## Entries shown
● ● ● ●
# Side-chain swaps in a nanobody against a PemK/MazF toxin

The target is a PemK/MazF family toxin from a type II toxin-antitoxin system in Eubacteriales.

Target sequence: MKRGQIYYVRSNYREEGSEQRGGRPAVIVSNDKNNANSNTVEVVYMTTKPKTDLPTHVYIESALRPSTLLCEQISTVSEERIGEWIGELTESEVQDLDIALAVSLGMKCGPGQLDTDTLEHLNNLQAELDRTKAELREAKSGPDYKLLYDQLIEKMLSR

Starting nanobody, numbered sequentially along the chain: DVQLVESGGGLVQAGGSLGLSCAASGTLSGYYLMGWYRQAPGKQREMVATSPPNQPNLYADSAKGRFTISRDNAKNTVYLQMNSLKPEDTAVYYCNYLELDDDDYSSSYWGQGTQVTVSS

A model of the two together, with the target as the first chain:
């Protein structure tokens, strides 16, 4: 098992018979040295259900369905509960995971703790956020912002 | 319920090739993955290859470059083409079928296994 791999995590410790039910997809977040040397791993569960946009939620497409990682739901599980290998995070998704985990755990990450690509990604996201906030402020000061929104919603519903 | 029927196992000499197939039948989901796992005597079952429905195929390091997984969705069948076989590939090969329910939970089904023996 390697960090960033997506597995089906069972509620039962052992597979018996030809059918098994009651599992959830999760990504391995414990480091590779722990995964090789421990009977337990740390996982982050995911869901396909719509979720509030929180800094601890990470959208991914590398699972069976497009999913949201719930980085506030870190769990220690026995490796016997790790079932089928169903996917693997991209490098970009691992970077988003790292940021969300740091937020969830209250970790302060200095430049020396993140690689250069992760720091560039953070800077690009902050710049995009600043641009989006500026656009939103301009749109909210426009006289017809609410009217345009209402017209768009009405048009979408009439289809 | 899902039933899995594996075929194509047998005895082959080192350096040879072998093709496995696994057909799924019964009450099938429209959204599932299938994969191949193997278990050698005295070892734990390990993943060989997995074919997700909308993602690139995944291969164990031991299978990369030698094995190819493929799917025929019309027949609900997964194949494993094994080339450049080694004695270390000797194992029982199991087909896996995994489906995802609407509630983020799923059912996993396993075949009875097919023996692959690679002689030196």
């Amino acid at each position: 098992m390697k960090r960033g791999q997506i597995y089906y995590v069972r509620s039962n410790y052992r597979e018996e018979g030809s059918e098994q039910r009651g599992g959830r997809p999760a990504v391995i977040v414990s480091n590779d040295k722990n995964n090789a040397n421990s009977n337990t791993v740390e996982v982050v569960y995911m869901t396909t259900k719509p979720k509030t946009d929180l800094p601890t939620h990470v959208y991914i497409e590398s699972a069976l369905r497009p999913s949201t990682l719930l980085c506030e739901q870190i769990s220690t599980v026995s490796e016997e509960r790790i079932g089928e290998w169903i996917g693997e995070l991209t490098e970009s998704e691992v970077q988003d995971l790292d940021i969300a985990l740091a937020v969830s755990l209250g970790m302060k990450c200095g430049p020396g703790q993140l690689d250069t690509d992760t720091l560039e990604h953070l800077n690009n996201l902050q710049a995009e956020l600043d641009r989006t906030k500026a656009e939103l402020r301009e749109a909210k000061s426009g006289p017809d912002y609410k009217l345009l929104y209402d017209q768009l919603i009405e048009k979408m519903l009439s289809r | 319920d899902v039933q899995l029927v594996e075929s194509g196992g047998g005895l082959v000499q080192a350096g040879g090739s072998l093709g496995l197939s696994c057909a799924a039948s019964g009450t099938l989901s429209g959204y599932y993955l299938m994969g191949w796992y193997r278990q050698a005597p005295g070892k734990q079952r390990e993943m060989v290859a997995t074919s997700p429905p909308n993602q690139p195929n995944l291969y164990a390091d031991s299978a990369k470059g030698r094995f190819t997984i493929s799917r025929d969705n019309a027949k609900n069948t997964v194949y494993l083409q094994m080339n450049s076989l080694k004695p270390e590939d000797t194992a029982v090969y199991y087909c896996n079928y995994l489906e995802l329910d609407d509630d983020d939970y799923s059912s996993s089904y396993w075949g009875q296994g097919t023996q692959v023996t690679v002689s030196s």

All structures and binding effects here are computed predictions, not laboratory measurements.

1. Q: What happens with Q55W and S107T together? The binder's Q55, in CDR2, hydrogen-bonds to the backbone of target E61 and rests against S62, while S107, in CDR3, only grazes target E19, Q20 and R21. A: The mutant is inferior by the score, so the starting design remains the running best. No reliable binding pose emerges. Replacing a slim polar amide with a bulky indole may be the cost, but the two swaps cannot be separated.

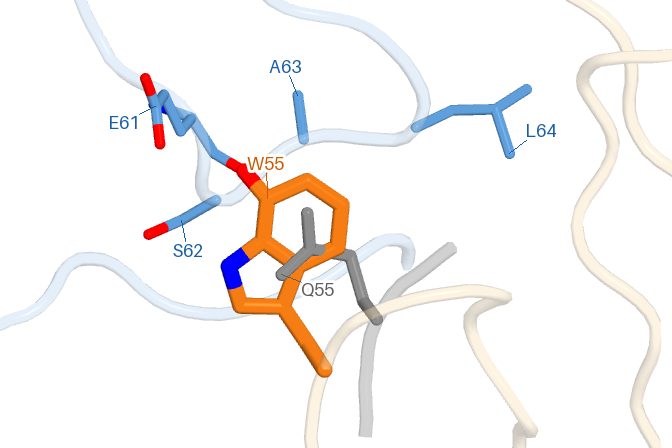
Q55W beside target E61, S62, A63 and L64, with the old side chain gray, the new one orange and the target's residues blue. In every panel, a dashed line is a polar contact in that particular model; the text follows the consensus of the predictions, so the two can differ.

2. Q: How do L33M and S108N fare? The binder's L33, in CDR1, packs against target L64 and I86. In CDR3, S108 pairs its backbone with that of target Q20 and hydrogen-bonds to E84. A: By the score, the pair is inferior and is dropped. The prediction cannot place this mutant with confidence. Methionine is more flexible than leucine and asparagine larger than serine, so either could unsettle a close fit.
● ● ● ●
## The task
Within the listing above, the range opens at the line with "A model of the" and closes at the line with "structure tokens, strides". Reproduce exactly the lines of that range, including both ends.

## Response area
A model of the two together, with the target as the first chain:
């Protein structure tokens, strides 16, 4: 098992018979040295259900369905509960995971703790956020912002 | 319920090739993955290859470059083409079928296994 791999995590410790039910997809977040040397791993569960946009939620497409990682739901599980290998995070998704985990755990990450690509990604996201906030402020000061929104919603519903 | 029927196992000499197939039948989901796992005597079952429905195929390091997984969705069948076989590939090969329910939970089904023996 390697960090960033997506597995089906069972509620039962052992597979018996030809059918098994009651599992959830999760990504391995414990480091590779722990995964090789421990009977337990740390996982982050995911869901396909719509979720509030929180800094601890990470959208991914590398699972069976497009999913949201719930980085506030870190769990220690026995490796016997790790079932089928169903996917693997991209490098970009691992970077988003790292940021969300740091937020969830209250970790302060200095430049020396993140690689250069992760720091560039953070800077690009902050710049995009600043641009989006500026656009939103301009749109909210426009006289017809609410009217345009209402017209768009009405048009979408009439289809 | 899902039933899995594996075929194509047998005895082959080192350096040879072998093709496995696994057909799924019964009450099938429209959204599932299938994969191949193997278990050698005295070892734990390990993943060989997995074919997700909308993602690139995944291969164990031991299978990369030698094995190819493929799917025929019309027949609900997964194949494993094994080339450049080694004695270390000797194992029982199991087909896996995994489906995802609407509630983020799923059912996993396993075949009875097919023996692959690679002689030196």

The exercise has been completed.